Item une pièce de terre sous bois tailliff contenant 70 journax de terre ou environ.

Touttes lesquellee choses tant jardins, prée, labour, bois tailliff et autres bois, landes, frotz et autres choses despendant dudit lieu de Coismeur sont à présent affermées pour chacun an pour la somme de 40 liv. tourn.

Item le lieu, maison, manoir, terre, jardin seigneurie préminance d’église de la Joë, sittuée paroisse de Nivillac consistant tant en mettairye, jardins, bois de haulte futaye prée, pastures, terre de labour, tailliffz le tout en un tenant contenant environ 100 iournaux de terre, laquelle mettairye est affermée à Vincent Gréo, metayer, fors le bois tailliff, pour le nombre de 15 bouexaux de grain, mesure de la Roche-Bernard, 10 bouexaux seigle et 5 de froment et led. bois tailliff pouvant valloir une foys les huit ans loursqu’ils sont en couppe 200 livres tournoys.

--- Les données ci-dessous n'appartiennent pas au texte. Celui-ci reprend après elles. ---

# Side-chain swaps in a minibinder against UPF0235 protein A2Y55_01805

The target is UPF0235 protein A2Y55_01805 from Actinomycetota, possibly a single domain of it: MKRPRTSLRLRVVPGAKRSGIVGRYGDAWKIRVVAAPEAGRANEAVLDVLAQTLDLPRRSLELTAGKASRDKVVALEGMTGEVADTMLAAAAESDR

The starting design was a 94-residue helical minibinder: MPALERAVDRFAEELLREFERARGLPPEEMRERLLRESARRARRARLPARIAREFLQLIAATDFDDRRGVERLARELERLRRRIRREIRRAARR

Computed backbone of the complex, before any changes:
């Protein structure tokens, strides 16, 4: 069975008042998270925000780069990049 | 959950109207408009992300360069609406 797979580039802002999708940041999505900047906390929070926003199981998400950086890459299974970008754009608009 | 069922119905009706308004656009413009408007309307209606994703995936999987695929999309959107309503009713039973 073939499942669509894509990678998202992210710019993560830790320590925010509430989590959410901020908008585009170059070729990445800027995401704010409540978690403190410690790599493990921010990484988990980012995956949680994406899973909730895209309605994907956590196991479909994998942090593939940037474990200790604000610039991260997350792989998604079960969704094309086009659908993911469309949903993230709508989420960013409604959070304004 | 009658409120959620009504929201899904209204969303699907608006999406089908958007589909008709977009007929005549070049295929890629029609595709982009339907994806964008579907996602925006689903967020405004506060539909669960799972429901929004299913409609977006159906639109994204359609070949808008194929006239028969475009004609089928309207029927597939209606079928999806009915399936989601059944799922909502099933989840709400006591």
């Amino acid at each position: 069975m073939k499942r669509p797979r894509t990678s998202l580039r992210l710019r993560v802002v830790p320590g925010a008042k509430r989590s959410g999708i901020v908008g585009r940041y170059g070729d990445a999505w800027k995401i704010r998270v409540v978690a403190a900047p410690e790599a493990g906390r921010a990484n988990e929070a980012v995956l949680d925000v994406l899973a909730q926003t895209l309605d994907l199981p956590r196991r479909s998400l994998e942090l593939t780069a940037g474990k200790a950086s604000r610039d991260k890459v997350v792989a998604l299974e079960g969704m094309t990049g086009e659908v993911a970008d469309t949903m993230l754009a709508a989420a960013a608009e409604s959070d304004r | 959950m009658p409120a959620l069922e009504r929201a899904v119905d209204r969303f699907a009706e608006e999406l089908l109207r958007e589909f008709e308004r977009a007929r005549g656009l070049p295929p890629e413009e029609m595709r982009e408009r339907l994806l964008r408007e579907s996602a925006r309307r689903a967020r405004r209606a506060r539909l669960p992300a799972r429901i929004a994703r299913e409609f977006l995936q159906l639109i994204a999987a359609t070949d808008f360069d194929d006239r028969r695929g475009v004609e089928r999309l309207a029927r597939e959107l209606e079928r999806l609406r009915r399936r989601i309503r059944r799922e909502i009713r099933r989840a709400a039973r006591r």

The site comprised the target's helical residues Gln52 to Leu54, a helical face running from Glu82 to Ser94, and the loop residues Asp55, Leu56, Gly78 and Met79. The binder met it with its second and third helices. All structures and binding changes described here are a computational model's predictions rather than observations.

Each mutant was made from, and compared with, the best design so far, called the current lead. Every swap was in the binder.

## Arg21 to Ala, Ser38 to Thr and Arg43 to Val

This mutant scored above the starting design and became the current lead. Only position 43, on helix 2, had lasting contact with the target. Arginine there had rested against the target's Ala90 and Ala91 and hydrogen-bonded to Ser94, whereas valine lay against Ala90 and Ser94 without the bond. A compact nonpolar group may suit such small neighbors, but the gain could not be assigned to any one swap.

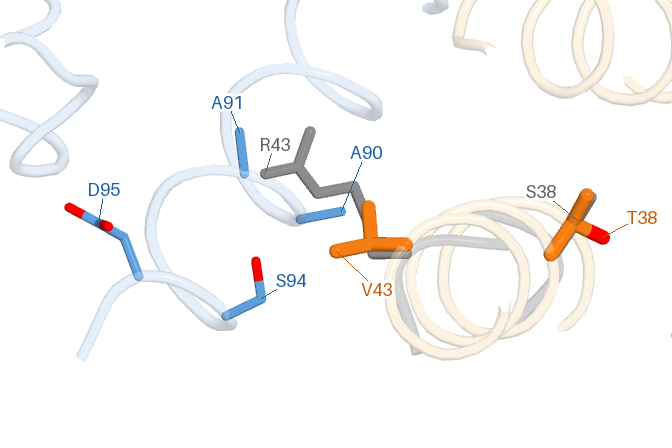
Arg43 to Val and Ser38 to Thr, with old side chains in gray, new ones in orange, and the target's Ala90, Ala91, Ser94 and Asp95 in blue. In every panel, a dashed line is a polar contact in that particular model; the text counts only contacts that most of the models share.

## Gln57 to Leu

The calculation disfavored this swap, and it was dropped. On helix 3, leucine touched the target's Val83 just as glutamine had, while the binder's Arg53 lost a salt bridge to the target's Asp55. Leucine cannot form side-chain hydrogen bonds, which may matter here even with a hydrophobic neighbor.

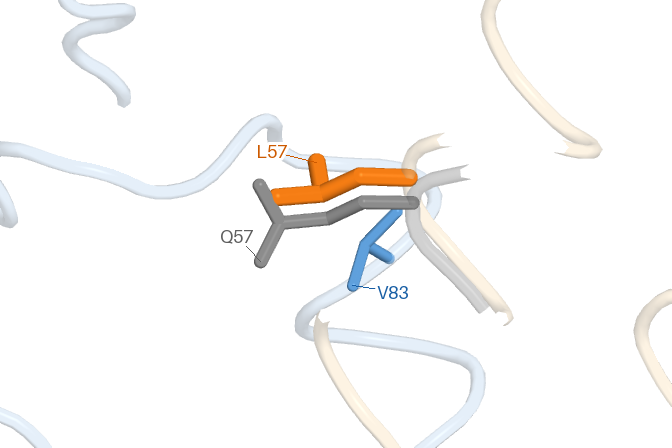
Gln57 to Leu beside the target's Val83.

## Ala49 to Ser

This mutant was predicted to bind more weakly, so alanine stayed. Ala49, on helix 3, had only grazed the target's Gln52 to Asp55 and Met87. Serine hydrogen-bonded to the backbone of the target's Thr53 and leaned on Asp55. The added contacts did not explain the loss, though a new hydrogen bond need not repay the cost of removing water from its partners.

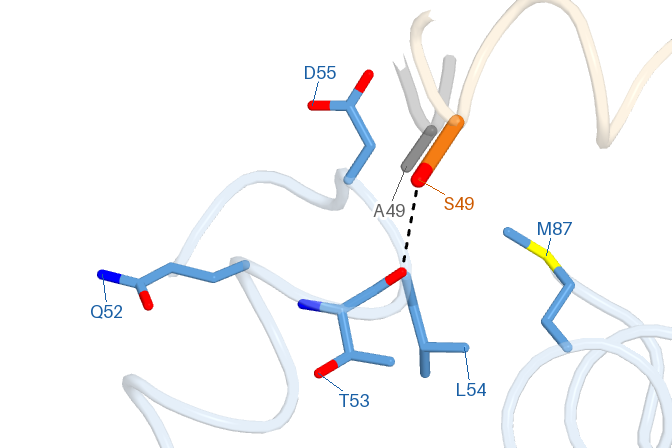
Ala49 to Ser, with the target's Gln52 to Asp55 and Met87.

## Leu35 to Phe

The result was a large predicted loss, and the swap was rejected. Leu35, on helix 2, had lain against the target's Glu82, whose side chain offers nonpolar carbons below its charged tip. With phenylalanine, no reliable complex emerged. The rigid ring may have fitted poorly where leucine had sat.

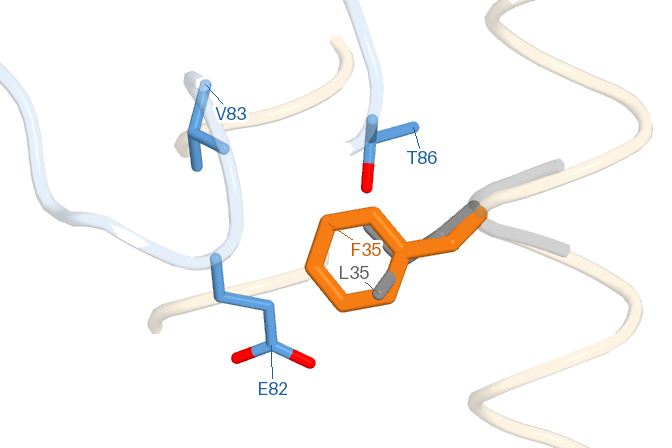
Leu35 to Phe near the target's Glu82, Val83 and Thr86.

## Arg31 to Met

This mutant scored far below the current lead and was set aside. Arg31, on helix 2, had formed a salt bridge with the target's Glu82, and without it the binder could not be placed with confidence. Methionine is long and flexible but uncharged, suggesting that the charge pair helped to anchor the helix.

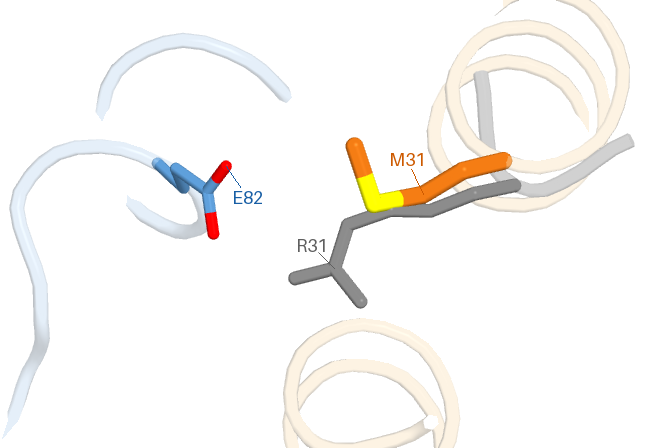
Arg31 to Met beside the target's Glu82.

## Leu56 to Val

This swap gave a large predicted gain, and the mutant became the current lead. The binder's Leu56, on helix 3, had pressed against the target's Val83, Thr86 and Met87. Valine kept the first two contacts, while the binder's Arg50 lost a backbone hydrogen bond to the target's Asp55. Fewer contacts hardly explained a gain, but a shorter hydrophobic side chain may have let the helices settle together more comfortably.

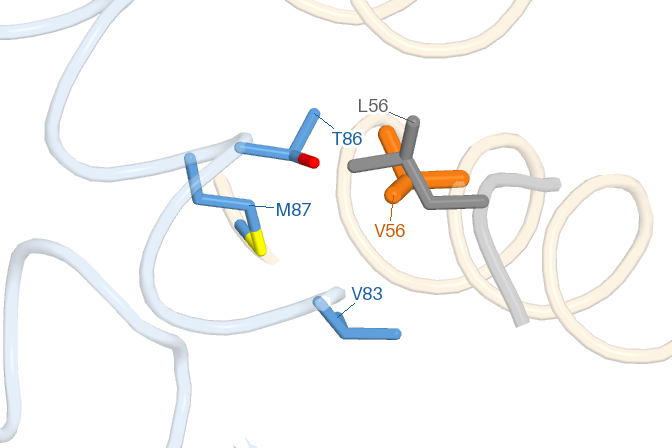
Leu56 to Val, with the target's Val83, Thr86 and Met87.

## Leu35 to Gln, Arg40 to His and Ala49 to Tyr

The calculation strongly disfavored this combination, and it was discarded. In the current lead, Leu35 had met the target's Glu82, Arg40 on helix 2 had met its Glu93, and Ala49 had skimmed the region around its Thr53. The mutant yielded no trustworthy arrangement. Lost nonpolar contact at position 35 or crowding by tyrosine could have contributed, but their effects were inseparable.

Item le moulin de la seigneurie de la Joë avecque son estang, chaussée bardeaux, pescheries, refoul d'eaux et son distraict hommes subjets estagiers aud. moullin, affermés communs ans 15 bouexaux de seigle mesure de le Roche-Bernard, sur quoy il faut deduire le tiers pour les réparations.

Item le roole rentier de la terre et seigneurie de la Joë qui porte, sauf erreur, par deniers 17 liv. 10 s. 8 d. mon. et 10 bouexaux un quart avoine, mesure de la Roche, 7 poulles et un chapon, dont est saisy Jean Bonnier.

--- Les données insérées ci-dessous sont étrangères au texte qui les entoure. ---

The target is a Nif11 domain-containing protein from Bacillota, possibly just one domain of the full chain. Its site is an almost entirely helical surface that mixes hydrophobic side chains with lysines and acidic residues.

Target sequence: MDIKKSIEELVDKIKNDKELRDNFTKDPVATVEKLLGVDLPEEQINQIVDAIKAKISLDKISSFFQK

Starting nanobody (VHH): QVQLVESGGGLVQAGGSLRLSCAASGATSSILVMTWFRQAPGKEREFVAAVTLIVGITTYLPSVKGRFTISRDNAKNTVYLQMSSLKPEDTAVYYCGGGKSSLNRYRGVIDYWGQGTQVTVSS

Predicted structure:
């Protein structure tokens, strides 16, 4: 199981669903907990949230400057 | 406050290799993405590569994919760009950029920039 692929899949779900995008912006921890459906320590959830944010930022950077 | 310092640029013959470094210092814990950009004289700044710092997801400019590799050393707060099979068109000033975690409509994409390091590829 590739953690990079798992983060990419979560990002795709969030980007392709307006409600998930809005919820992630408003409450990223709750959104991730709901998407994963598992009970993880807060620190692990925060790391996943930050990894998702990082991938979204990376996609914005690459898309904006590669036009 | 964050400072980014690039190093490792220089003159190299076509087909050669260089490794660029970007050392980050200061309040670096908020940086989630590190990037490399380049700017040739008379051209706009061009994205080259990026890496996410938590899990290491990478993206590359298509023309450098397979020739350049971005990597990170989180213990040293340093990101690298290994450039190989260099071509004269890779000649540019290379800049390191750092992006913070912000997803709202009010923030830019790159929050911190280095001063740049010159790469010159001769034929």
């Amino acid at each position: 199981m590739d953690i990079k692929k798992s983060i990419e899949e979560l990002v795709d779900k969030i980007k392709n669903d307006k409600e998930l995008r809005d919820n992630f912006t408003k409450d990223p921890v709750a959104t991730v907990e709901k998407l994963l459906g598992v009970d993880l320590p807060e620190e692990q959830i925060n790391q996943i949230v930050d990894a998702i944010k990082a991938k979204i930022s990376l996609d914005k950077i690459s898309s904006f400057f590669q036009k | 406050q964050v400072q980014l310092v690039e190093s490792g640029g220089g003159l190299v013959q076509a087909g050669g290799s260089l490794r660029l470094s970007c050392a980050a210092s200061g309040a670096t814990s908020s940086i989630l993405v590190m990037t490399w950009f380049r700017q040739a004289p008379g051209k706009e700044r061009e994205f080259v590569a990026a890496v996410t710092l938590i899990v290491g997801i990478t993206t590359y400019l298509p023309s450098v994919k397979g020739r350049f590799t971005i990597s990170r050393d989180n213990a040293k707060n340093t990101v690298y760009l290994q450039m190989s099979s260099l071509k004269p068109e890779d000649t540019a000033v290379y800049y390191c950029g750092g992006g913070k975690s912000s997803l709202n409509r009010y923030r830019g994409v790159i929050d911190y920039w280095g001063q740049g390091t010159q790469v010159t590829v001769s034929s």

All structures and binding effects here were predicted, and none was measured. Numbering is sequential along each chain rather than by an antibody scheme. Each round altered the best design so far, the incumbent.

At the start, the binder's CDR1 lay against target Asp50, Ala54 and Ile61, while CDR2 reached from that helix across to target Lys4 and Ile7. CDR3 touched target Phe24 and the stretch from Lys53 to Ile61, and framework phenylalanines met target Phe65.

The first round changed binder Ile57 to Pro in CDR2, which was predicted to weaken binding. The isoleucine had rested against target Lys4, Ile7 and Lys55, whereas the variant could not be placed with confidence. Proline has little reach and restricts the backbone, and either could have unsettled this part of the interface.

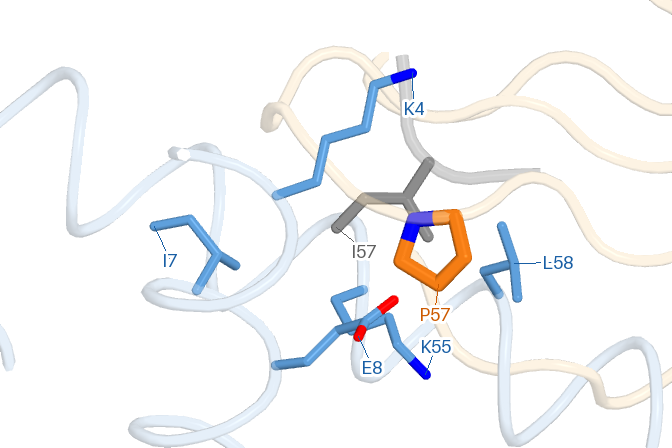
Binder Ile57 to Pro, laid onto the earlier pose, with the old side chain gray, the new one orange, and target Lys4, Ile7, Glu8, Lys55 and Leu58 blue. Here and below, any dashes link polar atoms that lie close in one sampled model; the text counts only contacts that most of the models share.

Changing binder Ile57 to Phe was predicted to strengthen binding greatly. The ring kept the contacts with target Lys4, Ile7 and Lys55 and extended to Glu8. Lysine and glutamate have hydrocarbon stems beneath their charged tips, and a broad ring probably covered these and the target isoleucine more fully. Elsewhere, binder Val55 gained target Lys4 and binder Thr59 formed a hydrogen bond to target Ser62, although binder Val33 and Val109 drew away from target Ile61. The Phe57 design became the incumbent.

Item le roole rentier et seigneurial de Marionais qui porte sauf erreur 12 liv. 12 s. 6 d. mon. 11 bouexaux avoine mesure de la Roche et 3 poulles, dont est saisy Michel Rio et Gréo.

Item le roole rentier de la seigneurie de la Ville Grignon qui porte sauf erreur 8 liv. 3 s, 6 d. mon. un bouexau avoine mesure de la Roche, deux quartz seigle et une poulle, dont est saisy Guillaume Blanchard.

Item le roole rentier apellé le roole du Brossay, en Missilliac qui porte par deniers, sauf erreur 16 liv. 12 s. 7 d. mon. 6 bouexaux un quart et demy et tiers de quart avoine grosse, et grande mesure et 7 poulles, dont est saisy Michel Rio.

Item autre roole aussy apellé le Brossay en Nivilliac qui se monte par deniers, sauf erreur, à 19 liv. 13 s. 6 den. mon. 17 bouexaux un quart avoine dicte messure, 13 poulles et tiers de poulles, 2 bouexaux seigle, duquel est saisy Aubin Henry.

Item le roole rentier de Trongar qui se monte sauf erreur à 62 s. 2 d. mon. dont est saisy Jullien Moricet.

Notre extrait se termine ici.